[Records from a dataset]
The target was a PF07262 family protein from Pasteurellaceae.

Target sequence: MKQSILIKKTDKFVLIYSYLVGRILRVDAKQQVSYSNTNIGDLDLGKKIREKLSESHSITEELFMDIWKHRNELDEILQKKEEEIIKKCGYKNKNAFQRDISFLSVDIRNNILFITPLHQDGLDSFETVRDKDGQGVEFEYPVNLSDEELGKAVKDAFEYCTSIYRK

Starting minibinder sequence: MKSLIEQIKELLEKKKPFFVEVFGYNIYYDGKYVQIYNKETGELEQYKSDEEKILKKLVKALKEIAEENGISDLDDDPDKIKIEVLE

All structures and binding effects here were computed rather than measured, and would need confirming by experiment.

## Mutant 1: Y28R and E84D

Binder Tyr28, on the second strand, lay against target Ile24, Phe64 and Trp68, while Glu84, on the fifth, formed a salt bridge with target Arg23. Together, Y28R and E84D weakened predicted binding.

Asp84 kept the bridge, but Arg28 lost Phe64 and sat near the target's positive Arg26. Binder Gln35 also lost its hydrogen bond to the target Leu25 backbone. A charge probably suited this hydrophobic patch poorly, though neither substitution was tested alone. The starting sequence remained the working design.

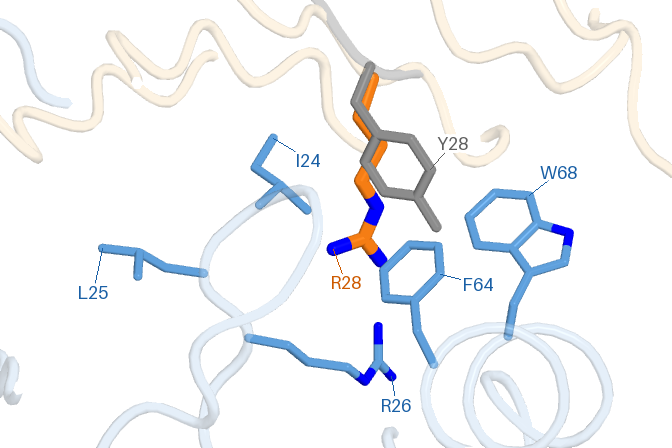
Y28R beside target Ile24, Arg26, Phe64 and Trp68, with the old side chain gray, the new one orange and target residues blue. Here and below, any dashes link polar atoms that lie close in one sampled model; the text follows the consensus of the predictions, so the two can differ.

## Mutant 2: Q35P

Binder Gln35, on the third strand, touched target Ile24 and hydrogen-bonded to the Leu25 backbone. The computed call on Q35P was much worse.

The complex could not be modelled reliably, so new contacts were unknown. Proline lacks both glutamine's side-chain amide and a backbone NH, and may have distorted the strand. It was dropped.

» **ASSIGNMENT**: Exact reproduction of the entries above is required, with pictures excluded.

» **ANSWER TO THIS TASK**:
The target was a PF07262 family protein from Pasteurellaceae.

Target sequence: MKQSILIKKTDKFVLIYSYLVGRILRVDAKQQVSYSNTNIGDLDLGKKIREKLSESHSITEELFMDIWKHRNELDEILQKKEEEIIKKCGYKNKNAFQRDISFLSVDIRNNILFITPLHQDGLDSFETVRDKDGQGVEFEYPVNLSDEELGKAVKDAFEYCTSIYRK

Starting minibinder sequence: MKSLIEQIKELLEKKKPFFVEVFGYNIYYDGKYVQIYNKETGELEQYKSDEEKILKKLVKALKEIAEENGISDLDDDPDKIKIEVLE

All structures and binding effects here were computed rather than measured, and would need confirming by experiment.

## Mutant 1: Y28R and E84D

Binder Tyr28, on the second strand, lay against target Ile24, Phe64 and Trp68, while Glu84, on the fifth, formed a salt bridge with target Arg23. Together, Y28R and E84D weakened predicted binding.

Asp84 kept the bridge, but Arg28 lost Phe64 and sat near the target's positive Arg26. Binder Gln35 also lost its hydrogen bond to the target Leu25 backbone. A charge probably suited this hydrophobic patch poorly, though neither substitution was tested alone. The starting sequence remained the working design.

Y28R beside target Ile24, Arg26, Phe64 and Trp68, with the old side chain gray, the new one orange and target residues blue. Here and below, any dashes link polar atoms that lie close in one sampled model; the text follows the consensus of the predictions, so the two can differ.

## Mutant 2: Q35P

Binder Gln35, on the third strand, touched target Ile24 and hydrogen-bonded to the Leu25 backbone. The computed call on Q35P was much worse.

The complex could not be modelled reliably, so new contacts were unknown. Proline lacks both glutamine's side-chain amide and a backbone NH, and may have distorted the strand. It was dropped.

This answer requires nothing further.